The Denver Post

Arsenal fans angry with Kroenke

- By Sean Keeler

Imagine the COMMERCE

Broncos being run from Helsinki. Imagine the thing you love most after your family and faith was being steered by a conglomera­te that you never saw, that you never heard from, separated by miles of ocean and light years of culture.

And welcome to how, more or less, Chris Davies feels on a good day. And why, even after watching his beloved Arsenal F.C. hold off the Rapids 3-0 on Monday night at Dick’s Sporting Goods Park, Arsenal owner Stan Kroenke still drives him straight up a wall.

“He is single-handedly sucking the soul out of the club I love,” said Davies, a native Londoner and member of the Denver Gooners, the local booster club for Arsenal, one of the most popular sporting brands in the world and a fixture — albeit a fading one — of England’s Premier League elite. “He’s a businessma­n. He’s not a sports fan.”

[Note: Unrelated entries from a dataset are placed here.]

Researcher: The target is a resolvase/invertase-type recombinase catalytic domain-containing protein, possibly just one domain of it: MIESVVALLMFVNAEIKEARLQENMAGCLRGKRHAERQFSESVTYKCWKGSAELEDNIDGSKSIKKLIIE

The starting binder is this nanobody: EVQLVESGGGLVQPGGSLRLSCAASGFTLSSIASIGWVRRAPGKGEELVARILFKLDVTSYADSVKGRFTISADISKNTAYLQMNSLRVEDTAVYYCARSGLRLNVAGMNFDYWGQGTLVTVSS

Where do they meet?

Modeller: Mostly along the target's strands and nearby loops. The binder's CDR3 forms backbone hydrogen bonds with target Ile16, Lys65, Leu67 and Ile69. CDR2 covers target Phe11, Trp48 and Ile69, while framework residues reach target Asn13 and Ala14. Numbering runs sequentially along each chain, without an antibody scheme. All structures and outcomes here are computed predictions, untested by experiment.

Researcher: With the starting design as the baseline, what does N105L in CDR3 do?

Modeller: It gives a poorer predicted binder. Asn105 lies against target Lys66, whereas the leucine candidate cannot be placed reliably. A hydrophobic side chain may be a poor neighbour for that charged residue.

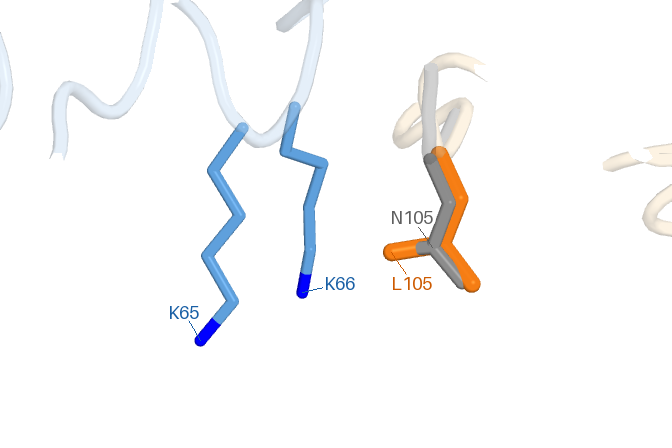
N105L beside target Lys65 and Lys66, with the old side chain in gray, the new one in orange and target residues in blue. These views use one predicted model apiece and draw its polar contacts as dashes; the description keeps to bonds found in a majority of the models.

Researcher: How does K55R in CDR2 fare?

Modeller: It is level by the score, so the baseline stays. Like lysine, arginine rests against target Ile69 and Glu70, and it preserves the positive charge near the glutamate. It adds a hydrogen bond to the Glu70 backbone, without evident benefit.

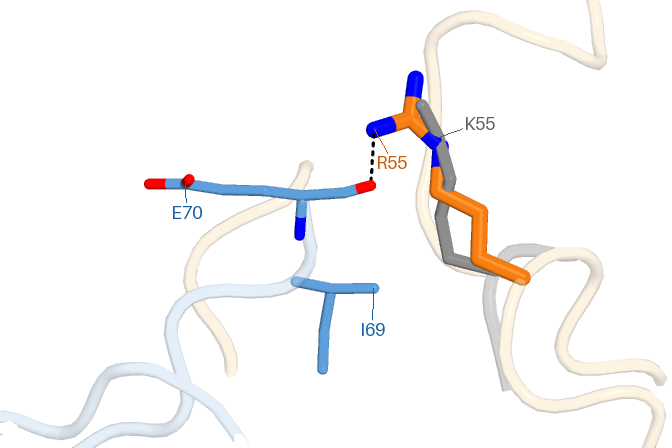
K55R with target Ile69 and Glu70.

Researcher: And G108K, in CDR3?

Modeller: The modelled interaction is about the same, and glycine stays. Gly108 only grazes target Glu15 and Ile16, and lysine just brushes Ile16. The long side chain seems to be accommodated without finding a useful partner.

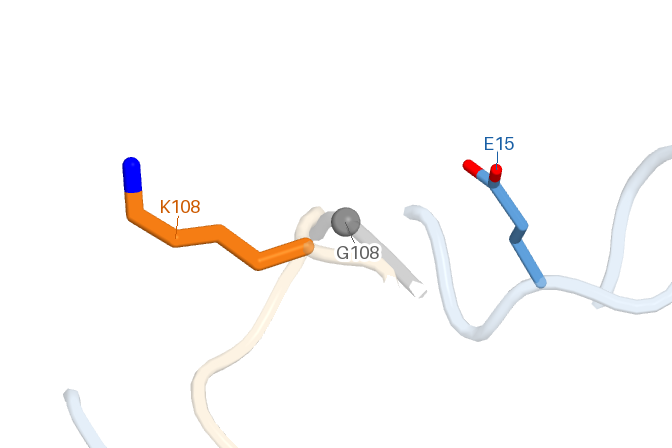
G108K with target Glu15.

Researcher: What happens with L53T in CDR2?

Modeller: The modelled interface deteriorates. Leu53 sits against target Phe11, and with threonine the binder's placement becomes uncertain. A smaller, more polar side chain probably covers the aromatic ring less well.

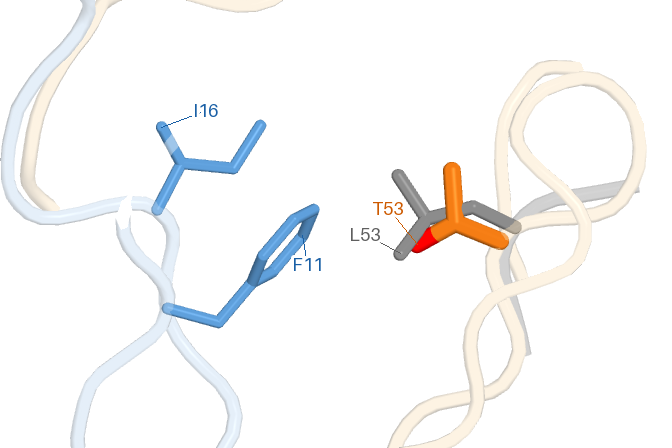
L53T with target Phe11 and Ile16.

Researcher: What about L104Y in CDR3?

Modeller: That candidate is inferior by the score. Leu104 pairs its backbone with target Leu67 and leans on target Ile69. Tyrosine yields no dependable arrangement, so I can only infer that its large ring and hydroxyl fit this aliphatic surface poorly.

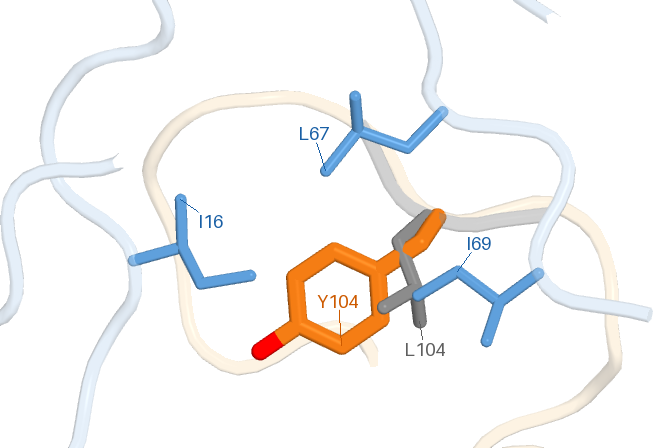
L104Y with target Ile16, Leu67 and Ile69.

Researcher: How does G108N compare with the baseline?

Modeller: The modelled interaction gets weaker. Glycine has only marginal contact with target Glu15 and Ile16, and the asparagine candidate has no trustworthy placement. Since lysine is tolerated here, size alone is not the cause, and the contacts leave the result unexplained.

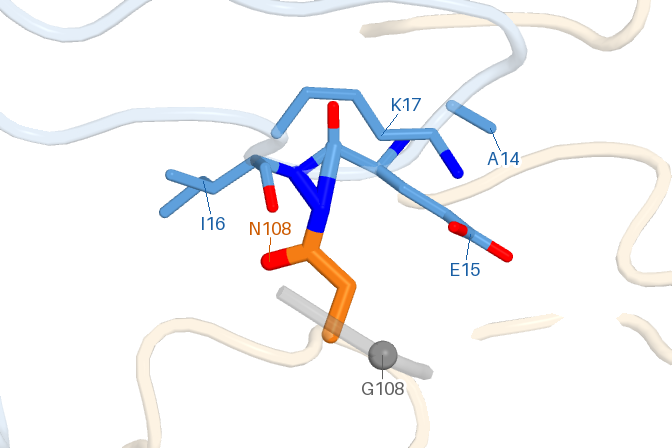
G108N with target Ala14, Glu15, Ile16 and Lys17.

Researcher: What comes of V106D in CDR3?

Yet Kroenke was also in the house Monday evening, for the first time in what natives say feels like ages. Arsenal and the Rapids are sister clubs, the soccer jewels in the Kroenke Sports & Entertainm­ent crown. Although on the global stage, the Gunners shine far brighter; Forbes.com currently ranks Arsenal’s value at $2.26 billion and No. 7 among world soccer franchises, making it the second-most lucrative property, after the NFL’s Los Angeles Rams, in the KSE sports stable.

Meanwhile, one of the club’s mainstays, midfielder Aaron Ramsey, bolted to Italy in the offseason. Team captain Laurent Koscielny is effectivel­y on a salary strike, declining to join the club on the four-stop American preseason tour that began in Denver.

The Gunners are long-standing members of the Premiershi­p’s “Big Six” clubs, but they’re also perceived, at present, to be among the most vulnerable — the Pac-12 of England’s soccer giants.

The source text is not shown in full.